> _AIM OF THE EXERCISE_
The entries follow. Copy every line in which "What" appears.

*** MATERIAL FOR THIS TASK ***

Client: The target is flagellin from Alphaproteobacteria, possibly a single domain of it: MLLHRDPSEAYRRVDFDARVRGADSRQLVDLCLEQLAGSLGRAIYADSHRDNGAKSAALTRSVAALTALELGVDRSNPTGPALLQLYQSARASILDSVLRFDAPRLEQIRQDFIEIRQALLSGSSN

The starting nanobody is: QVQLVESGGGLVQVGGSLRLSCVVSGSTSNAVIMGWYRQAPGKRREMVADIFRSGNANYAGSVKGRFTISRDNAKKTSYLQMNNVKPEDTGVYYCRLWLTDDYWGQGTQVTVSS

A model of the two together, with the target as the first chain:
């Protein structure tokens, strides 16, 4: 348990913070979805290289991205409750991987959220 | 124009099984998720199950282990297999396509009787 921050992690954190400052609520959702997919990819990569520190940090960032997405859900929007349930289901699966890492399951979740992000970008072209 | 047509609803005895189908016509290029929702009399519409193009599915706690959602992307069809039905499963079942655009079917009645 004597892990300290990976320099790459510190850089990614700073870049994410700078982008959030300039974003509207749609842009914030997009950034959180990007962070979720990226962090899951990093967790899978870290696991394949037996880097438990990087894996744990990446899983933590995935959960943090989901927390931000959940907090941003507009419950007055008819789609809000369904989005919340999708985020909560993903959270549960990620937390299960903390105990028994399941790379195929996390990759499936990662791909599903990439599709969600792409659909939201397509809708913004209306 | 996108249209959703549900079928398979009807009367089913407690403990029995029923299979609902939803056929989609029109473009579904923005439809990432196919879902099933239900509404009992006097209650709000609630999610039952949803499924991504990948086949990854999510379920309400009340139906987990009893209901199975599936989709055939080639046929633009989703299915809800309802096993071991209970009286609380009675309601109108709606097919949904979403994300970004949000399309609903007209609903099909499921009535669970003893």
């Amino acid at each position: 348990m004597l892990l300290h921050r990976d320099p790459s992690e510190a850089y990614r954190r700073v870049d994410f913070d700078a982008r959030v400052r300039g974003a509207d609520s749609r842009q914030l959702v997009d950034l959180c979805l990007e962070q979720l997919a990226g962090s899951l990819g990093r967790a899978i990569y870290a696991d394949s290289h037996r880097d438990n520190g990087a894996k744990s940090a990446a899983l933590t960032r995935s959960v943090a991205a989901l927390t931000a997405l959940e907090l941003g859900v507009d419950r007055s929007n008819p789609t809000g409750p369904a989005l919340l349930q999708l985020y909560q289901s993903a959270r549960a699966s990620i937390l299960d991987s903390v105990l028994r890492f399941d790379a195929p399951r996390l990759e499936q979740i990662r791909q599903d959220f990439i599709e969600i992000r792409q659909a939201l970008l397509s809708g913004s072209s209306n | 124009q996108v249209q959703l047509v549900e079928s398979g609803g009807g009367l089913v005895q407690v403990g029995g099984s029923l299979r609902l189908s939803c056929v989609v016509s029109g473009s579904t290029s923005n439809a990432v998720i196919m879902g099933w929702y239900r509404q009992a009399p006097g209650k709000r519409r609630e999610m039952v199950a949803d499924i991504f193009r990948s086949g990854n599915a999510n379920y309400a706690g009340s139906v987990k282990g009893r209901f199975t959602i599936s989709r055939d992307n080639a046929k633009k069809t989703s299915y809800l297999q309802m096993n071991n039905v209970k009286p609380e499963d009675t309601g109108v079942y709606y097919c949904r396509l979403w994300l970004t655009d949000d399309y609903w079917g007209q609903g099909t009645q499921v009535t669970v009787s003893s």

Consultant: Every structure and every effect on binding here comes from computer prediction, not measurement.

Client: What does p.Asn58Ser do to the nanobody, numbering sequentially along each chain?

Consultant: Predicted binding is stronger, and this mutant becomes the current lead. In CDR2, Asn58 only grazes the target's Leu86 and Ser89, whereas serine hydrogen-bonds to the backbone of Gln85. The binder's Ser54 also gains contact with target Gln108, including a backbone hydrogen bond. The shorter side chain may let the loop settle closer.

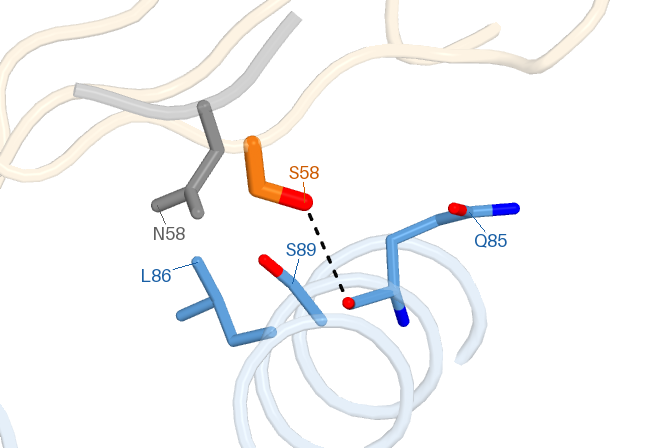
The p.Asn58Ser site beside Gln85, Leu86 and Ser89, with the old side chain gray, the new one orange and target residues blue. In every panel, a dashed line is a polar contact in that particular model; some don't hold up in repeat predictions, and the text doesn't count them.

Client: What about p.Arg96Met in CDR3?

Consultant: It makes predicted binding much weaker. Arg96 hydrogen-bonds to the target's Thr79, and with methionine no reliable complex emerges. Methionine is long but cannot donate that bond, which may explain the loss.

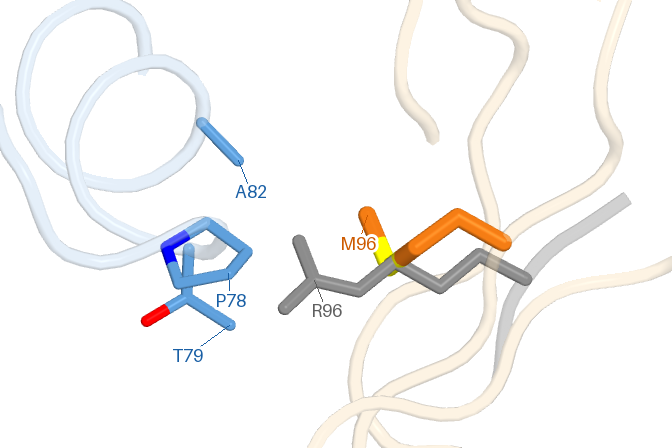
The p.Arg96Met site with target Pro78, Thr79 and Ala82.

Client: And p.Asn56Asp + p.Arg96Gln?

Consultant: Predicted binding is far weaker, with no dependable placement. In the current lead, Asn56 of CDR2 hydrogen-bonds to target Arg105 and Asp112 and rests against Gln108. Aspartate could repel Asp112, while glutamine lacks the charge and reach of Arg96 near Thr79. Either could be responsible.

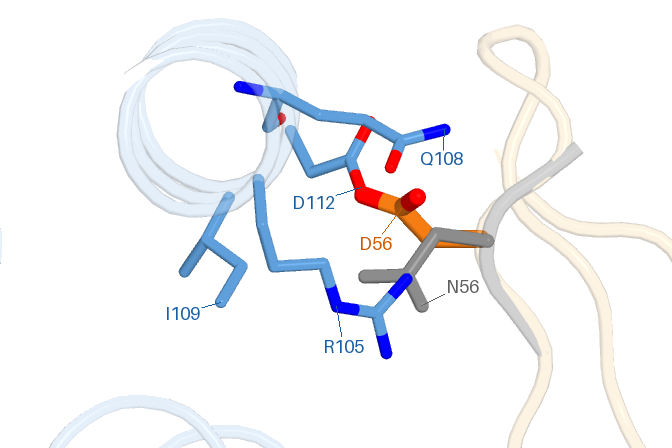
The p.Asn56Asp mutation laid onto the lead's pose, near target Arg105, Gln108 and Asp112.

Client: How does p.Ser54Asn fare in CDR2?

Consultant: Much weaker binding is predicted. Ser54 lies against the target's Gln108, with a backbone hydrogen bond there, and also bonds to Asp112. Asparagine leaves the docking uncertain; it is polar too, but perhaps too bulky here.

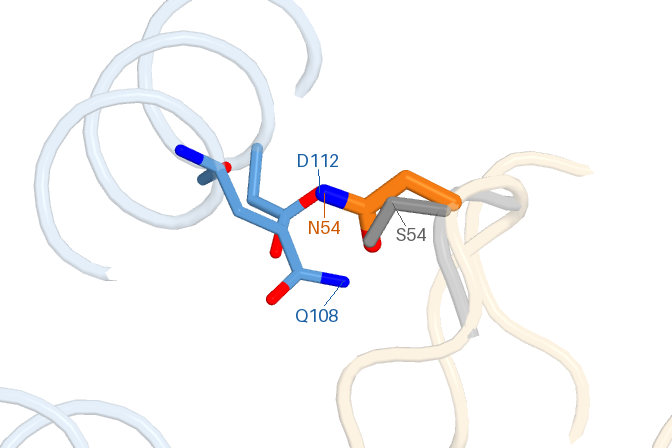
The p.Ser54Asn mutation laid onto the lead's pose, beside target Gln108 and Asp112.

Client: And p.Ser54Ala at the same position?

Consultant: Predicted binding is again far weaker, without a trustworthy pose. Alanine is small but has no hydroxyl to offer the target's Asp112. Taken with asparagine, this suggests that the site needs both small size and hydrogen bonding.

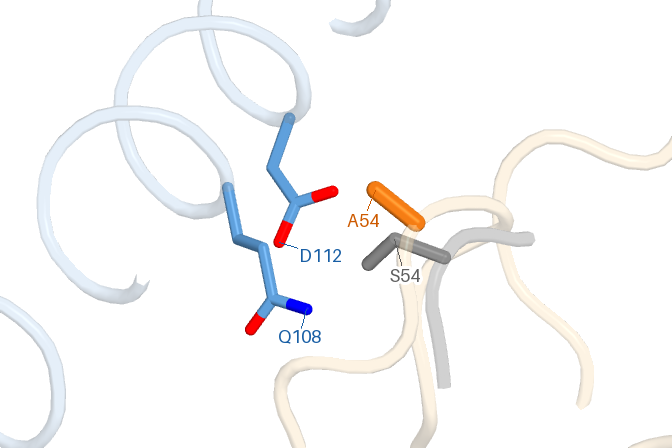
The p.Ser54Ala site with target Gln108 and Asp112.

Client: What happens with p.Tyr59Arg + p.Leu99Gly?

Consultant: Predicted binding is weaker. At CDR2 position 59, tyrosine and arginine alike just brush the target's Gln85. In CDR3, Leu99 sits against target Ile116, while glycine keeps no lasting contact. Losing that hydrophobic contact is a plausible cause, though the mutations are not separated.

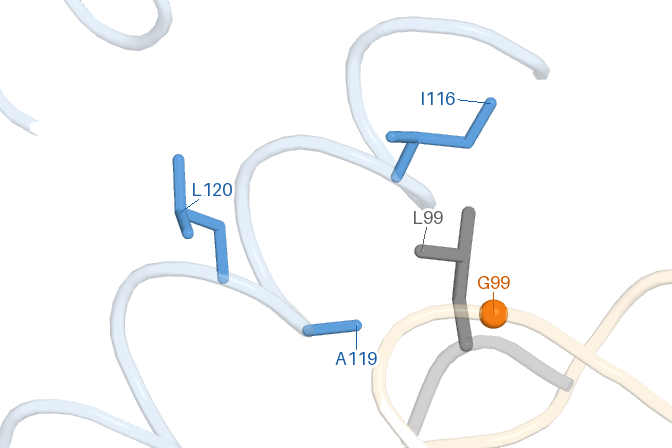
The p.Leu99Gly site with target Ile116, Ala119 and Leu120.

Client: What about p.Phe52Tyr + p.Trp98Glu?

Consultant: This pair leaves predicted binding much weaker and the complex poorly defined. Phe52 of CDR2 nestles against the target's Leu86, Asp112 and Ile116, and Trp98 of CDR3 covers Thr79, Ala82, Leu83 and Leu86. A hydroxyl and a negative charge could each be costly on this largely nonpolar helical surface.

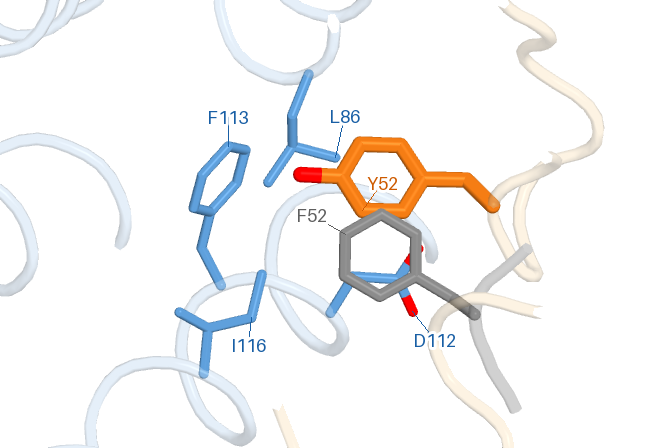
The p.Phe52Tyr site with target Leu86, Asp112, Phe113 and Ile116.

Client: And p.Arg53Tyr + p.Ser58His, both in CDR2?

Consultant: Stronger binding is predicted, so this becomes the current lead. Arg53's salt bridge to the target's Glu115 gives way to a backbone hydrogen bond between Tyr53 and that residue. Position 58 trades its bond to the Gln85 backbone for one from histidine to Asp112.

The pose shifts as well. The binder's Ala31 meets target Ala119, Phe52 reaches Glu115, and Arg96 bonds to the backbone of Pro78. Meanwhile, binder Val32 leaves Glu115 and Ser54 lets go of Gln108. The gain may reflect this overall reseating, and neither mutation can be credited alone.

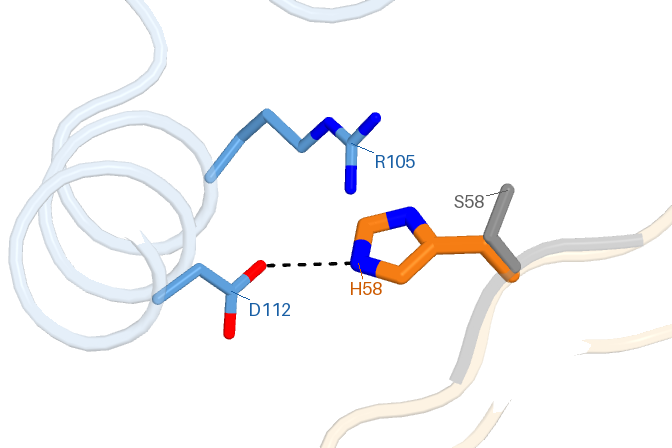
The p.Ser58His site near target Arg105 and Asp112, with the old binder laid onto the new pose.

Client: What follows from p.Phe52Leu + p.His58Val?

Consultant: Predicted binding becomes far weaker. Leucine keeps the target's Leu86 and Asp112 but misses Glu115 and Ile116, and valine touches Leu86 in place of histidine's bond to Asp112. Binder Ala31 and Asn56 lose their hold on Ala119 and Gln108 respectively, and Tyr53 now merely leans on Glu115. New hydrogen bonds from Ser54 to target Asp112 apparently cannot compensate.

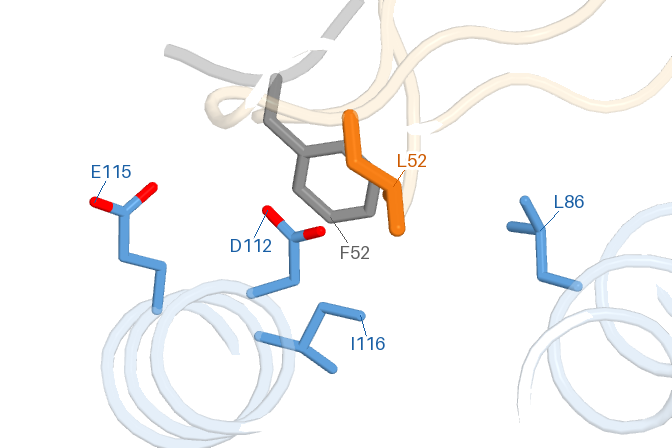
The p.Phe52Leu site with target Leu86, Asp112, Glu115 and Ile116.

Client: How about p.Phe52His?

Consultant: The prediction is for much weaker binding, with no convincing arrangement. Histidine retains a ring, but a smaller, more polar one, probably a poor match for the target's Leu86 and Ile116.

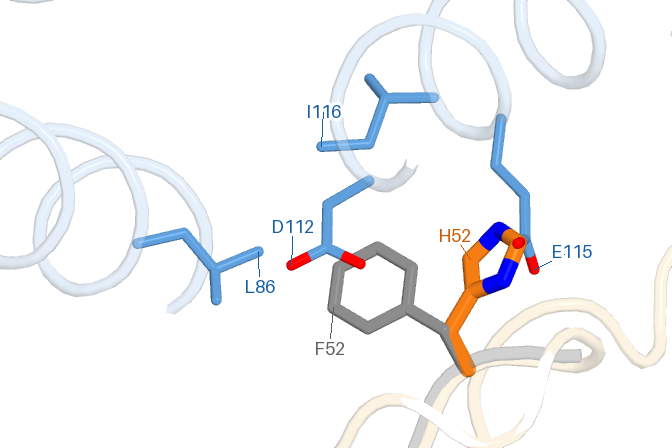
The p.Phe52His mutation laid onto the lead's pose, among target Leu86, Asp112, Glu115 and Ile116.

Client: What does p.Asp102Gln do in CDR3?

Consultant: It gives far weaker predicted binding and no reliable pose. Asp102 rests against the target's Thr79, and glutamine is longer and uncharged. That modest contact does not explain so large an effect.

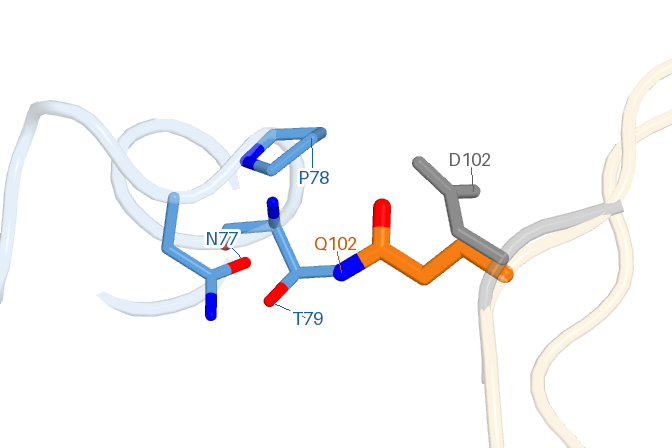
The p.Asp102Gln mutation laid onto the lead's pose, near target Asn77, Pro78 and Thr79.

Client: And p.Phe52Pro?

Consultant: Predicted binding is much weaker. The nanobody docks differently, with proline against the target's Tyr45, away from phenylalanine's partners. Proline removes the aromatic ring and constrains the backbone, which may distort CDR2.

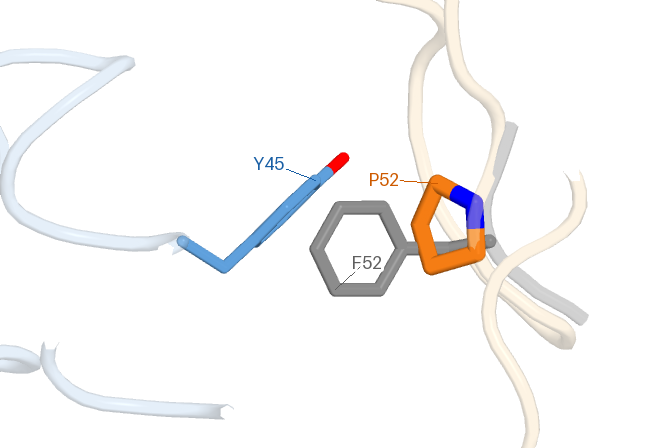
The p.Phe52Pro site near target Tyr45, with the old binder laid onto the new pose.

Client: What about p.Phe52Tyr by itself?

*** End of MATERIAL FOR THIS TASK ***

> _FINISHED EXERCISE_
Client: What does p.Asn58Ser do to the nanobody, numbering sequentially along each chain?
Client: What about p.Arg96Met in CDR3?
Client: What happens with p.Tyr59Arg + p.Leu99Gly?
Client: What about p.Phe52Tyr + p.Trp98Glu?
Client: What follows from p.Phe52Leu + p.His58Val?
Client: What does p.Asp102Gln do in CDR3?
Client: What about p.Phe52Tyr by itself?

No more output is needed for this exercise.